People are way more ready than we think. Craig Souza, from Hewlett Packard and a Certified Teacher from the Search Inside Yourself Leadership Institute uses silence at the beginning of meetings to help people actually show up and discover that a pause is available to them as they hit reset and come into the present moment. Craig said that in his experience people love it. Management agreed: the bottom line is that you have a better meeting. The SIYLI curriculum is backed by a team of world experts in neuroscience, mindfulness, and emotional intelligence.

Why does silence matter? Silence gives us time to consider different ideas, to step out of positioning or politics and remember what we are here to do. The research shows that mindfulness encourages gratitude and compassion. So much more is possible when we generate coherence between us, when we truly listen to one another and build on each other’s ideas.

Over three decades helping leaders run effective meetings have proven to me that a pause can open possibilities when thinking has gotten fixed and can cool things down when productive differences turn into outright conflict.

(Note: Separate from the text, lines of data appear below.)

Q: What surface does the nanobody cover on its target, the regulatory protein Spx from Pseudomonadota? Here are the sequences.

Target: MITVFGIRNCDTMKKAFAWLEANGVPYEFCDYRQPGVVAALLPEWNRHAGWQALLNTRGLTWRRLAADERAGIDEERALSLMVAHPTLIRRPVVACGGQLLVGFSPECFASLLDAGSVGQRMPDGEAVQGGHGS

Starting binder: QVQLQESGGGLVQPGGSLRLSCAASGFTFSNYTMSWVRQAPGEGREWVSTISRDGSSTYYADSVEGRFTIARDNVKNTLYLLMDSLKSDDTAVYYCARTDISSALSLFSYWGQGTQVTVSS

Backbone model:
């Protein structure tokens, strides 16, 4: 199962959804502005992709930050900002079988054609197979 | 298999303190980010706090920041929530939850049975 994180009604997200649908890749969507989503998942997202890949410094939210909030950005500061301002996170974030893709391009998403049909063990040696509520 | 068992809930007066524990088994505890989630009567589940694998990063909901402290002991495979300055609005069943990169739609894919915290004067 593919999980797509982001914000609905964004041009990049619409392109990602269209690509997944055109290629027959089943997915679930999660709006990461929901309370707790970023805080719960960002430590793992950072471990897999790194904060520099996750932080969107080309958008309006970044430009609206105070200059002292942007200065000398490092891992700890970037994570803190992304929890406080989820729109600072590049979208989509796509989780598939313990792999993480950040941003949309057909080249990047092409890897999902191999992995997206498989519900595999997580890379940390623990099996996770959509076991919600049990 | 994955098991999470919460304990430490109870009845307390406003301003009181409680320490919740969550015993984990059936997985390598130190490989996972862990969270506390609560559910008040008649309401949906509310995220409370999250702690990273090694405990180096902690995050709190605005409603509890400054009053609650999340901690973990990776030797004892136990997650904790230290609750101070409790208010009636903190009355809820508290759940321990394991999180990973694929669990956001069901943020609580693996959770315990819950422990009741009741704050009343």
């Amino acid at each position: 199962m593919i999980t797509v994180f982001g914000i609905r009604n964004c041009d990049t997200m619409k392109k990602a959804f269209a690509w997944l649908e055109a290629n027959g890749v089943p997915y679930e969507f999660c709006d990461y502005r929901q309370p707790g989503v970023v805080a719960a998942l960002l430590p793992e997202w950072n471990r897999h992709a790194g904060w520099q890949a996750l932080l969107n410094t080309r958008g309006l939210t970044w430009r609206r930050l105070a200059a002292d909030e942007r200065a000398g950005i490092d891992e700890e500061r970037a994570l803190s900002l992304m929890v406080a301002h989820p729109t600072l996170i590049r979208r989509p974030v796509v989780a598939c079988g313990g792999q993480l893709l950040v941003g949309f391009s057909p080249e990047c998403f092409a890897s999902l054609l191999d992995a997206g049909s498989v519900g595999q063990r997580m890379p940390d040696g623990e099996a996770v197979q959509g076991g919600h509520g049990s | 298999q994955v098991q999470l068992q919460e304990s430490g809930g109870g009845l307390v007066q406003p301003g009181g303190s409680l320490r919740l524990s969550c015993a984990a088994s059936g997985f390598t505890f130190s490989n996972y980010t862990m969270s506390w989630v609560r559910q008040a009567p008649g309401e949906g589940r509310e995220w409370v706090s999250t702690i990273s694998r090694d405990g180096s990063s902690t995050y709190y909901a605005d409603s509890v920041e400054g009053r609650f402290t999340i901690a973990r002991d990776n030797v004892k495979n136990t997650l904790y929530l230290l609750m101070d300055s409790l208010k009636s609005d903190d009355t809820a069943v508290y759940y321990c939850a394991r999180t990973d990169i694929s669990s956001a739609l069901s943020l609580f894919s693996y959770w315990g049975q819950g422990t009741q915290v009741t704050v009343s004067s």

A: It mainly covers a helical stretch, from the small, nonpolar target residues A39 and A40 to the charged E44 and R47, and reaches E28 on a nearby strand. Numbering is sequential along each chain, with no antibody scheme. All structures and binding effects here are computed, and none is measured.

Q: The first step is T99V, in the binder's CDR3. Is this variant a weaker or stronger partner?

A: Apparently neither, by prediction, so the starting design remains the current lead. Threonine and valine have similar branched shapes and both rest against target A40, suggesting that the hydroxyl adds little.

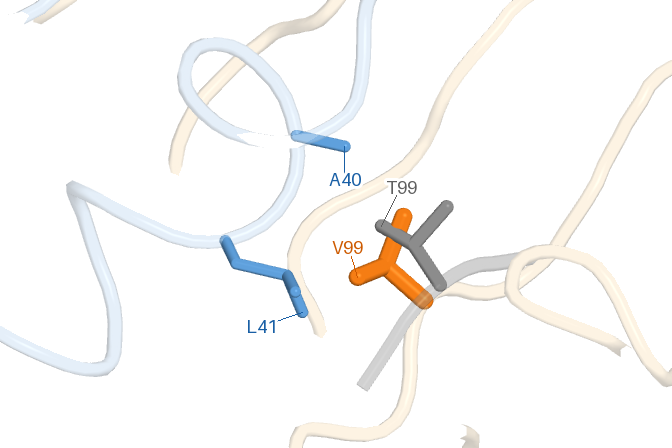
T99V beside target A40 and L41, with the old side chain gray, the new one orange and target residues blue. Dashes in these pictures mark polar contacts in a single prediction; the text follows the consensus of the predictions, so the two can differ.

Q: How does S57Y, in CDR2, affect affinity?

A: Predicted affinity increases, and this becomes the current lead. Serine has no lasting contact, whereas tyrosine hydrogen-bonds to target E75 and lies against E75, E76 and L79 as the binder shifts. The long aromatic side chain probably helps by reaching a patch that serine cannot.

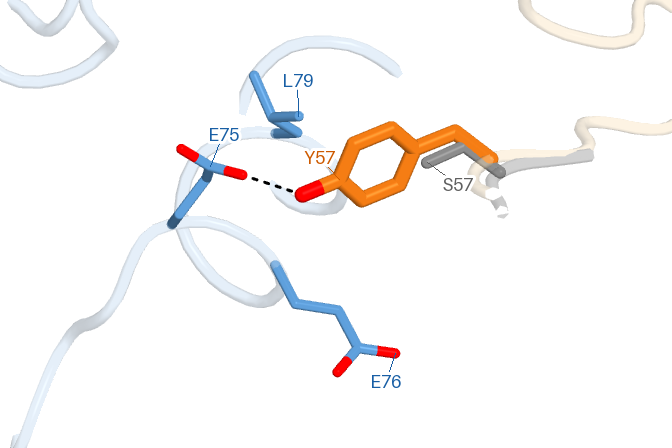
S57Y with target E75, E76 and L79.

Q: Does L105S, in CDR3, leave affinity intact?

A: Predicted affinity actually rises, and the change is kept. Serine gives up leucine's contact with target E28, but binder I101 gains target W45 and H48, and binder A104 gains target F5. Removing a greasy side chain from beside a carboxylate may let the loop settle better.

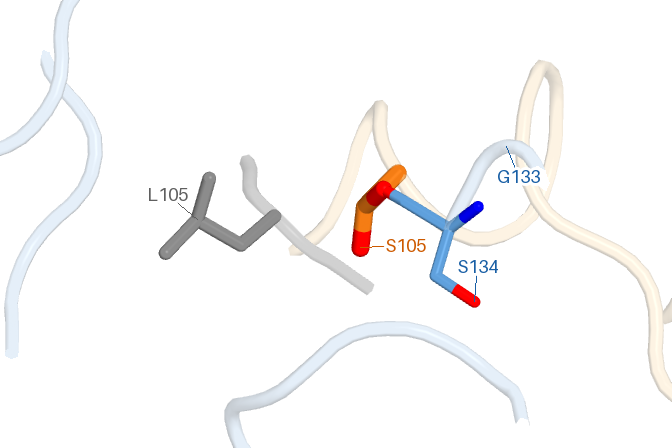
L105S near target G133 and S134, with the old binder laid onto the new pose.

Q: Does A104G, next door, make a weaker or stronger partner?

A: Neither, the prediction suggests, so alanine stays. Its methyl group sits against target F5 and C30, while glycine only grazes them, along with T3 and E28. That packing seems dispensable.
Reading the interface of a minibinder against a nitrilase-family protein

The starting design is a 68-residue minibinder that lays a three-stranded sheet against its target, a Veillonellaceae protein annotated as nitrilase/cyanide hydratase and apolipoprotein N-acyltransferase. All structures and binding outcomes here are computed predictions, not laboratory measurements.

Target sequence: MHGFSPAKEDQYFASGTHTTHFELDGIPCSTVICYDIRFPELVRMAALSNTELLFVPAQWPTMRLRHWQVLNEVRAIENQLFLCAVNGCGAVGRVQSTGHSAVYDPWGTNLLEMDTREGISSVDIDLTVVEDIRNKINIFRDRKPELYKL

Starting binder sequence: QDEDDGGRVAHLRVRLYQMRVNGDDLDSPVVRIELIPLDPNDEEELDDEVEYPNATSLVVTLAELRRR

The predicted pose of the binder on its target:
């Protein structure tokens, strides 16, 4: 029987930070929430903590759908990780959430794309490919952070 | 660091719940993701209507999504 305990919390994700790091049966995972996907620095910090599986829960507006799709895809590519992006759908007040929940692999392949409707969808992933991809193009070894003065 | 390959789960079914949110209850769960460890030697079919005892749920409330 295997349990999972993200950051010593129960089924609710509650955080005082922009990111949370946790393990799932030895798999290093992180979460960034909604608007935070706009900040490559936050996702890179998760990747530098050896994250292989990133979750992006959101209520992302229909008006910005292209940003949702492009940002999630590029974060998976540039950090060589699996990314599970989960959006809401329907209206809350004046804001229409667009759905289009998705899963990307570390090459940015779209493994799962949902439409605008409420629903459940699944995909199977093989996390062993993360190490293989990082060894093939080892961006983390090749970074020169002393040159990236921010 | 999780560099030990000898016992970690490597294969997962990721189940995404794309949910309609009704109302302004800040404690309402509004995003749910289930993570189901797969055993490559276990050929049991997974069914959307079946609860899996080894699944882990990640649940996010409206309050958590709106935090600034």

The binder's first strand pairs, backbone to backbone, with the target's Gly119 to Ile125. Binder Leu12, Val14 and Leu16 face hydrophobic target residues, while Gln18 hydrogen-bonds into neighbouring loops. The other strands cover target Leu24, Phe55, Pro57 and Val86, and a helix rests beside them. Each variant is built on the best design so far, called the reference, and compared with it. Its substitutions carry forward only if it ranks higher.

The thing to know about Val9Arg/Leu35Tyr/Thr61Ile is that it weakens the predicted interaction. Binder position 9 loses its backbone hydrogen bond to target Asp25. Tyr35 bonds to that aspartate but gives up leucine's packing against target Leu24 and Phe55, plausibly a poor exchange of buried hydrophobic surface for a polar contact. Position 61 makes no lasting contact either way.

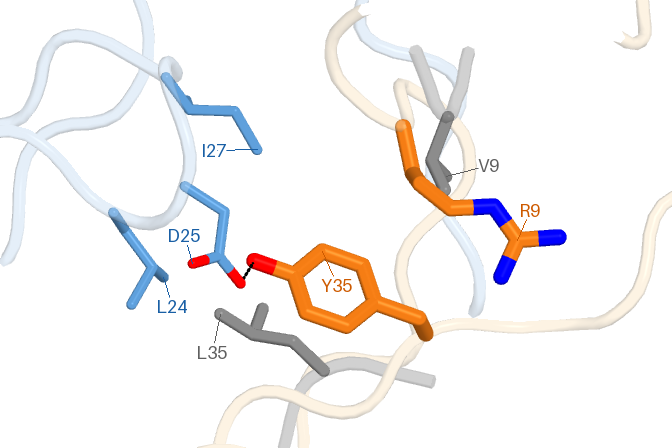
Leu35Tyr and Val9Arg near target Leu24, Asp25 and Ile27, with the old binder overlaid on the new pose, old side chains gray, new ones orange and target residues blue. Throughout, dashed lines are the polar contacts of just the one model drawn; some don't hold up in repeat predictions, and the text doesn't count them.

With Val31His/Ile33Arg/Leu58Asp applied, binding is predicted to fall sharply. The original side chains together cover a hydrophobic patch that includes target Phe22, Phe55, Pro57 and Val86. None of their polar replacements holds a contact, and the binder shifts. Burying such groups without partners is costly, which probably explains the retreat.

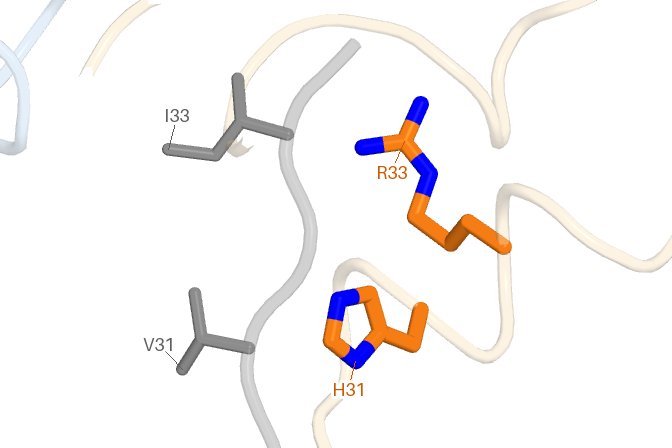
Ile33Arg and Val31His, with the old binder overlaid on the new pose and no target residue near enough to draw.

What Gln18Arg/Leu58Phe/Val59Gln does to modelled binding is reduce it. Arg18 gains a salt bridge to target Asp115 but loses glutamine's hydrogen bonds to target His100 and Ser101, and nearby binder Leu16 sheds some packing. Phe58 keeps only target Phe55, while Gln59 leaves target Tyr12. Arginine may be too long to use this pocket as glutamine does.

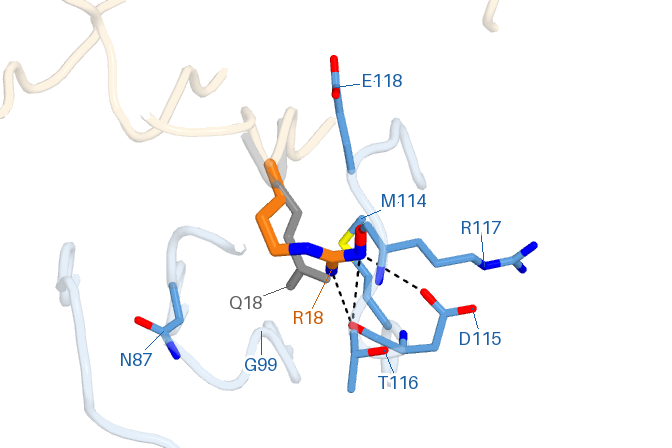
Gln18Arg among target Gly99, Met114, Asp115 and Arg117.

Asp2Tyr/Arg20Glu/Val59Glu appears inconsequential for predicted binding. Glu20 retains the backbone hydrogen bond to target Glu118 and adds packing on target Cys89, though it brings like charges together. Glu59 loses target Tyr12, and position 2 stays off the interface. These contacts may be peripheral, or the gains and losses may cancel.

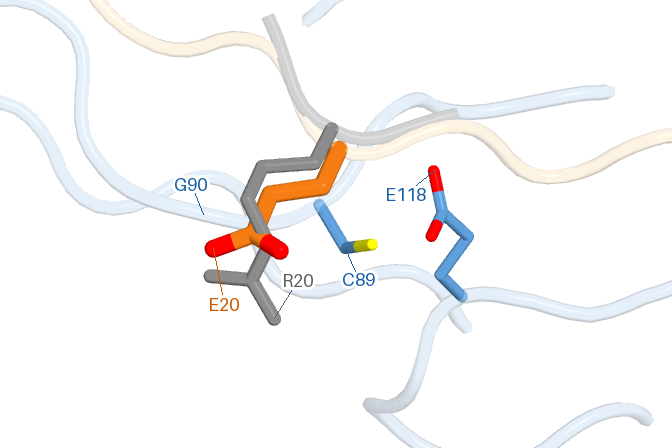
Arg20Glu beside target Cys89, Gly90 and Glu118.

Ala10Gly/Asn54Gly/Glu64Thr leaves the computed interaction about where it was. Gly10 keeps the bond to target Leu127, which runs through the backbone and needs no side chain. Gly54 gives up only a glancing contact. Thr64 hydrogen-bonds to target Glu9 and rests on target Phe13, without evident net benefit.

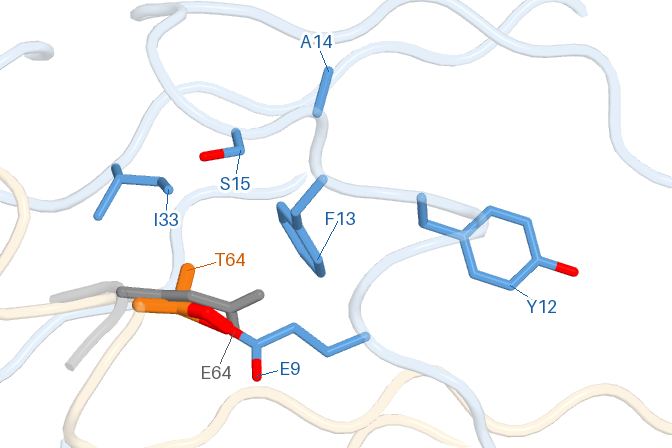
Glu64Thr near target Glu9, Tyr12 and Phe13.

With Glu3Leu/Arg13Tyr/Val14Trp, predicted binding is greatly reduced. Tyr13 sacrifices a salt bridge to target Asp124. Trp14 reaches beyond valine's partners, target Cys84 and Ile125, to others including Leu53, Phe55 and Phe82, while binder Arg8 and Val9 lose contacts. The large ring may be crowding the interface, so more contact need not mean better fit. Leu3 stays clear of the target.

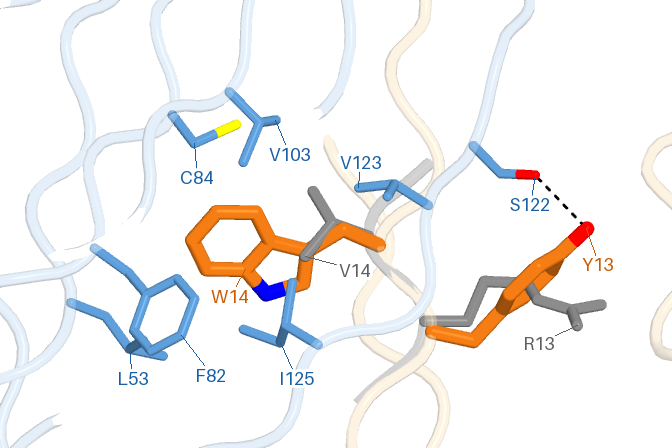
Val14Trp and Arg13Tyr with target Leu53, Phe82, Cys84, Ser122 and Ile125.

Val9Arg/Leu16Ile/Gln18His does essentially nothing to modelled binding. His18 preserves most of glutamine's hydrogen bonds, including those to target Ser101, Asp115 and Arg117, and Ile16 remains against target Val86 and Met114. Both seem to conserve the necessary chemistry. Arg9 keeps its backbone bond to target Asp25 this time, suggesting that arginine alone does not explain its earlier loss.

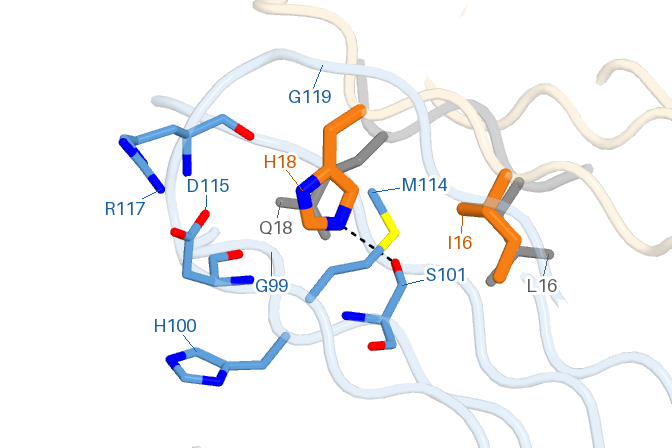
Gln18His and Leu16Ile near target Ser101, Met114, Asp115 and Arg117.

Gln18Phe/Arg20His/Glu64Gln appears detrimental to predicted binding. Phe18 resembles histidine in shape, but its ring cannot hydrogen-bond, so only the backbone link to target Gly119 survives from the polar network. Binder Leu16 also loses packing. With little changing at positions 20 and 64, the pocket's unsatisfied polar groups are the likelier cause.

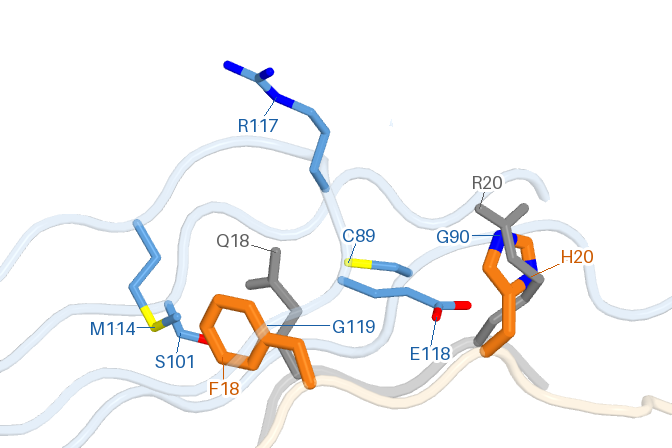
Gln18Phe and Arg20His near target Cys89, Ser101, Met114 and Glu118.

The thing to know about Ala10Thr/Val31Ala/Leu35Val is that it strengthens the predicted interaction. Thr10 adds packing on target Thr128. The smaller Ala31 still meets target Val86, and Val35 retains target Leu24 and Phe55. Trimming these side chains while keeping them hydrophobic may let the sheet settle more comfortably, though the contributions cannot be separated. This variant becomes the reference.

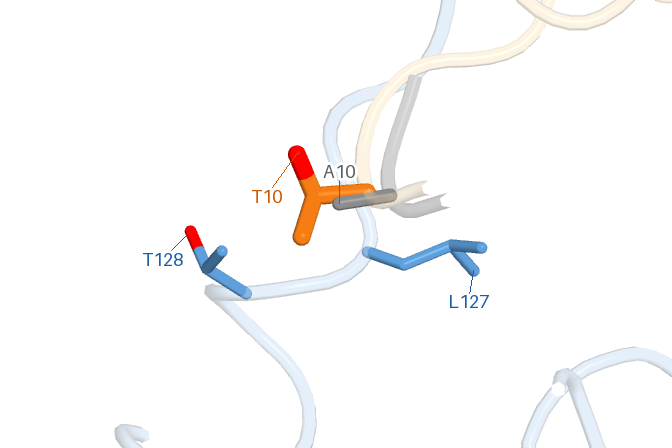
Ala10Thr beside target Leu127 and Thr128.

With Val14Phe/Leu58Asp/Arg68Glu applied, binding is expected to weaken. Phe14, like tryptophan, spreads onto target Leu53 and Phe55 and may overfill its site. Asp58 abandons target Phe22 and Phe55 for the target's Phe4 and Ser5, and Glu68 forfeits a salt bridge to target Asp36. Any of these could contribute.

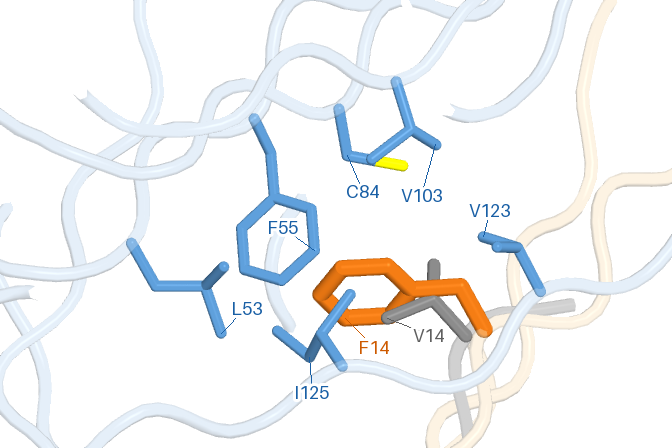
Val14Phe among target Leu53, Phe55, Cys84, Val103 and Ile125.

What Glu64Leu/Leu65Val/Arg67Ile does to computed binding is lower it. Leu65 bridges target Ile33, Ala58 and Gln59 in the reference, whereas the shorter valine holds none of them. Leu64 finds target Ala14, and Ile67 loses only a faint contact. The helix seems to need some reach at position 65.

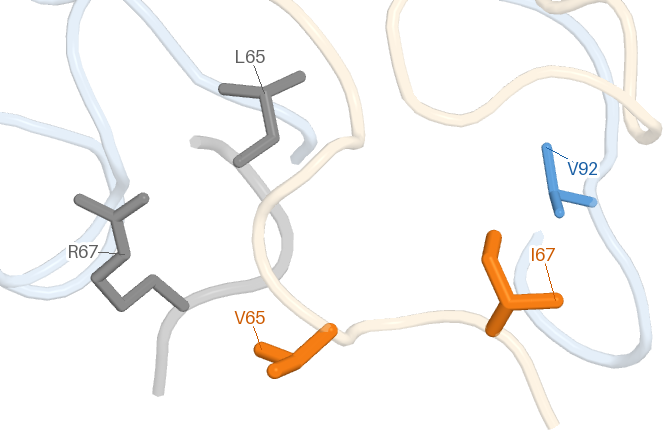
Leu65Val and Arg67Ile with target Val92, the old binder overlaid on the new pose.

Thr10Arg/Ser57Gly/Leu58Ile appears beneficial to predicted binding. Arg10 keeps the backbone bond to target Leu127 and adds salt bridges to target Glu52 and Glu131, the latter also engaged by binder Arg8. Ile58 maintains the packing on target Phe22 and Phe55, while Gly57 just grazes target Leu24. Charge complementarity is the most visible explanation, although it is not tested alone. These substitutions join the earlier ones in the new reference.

The more contemplative among us also welcome an interval between words to bring forth our well-considered ideas. I’ve seen breakthrough innovations spoken into the spaciousness of a pause.

The world increasingly holds both great peril and great promise. Will we continue to try to design the future from what we know, from our expert knowledge gleaned over decades of experience, that same knowledge that has gotten us here?

Or will we institutionalize wisdom practices like a moment of silence, that give us the ability to think and act in new ways, reinventing how we respond to the perplexing predicaments of our times. We need an evolution and when we are willing, we can notice and make room for the evolution that is happening through us.

We don’t have time to repeat and reinforce what we know we know. Learning to listen into and speak from emergent wisdom is a personal and collective edge and not something we can do at the busy driving pace we too often find ourselves in today.

Let’s make it ordinary to sit in silence, listen for what we don’t yet know, gain the wisdom we need. In the pause, we can remember how precious life is and that our conversations and our decisions affect the quality of life for so many, near and far, for generations to come.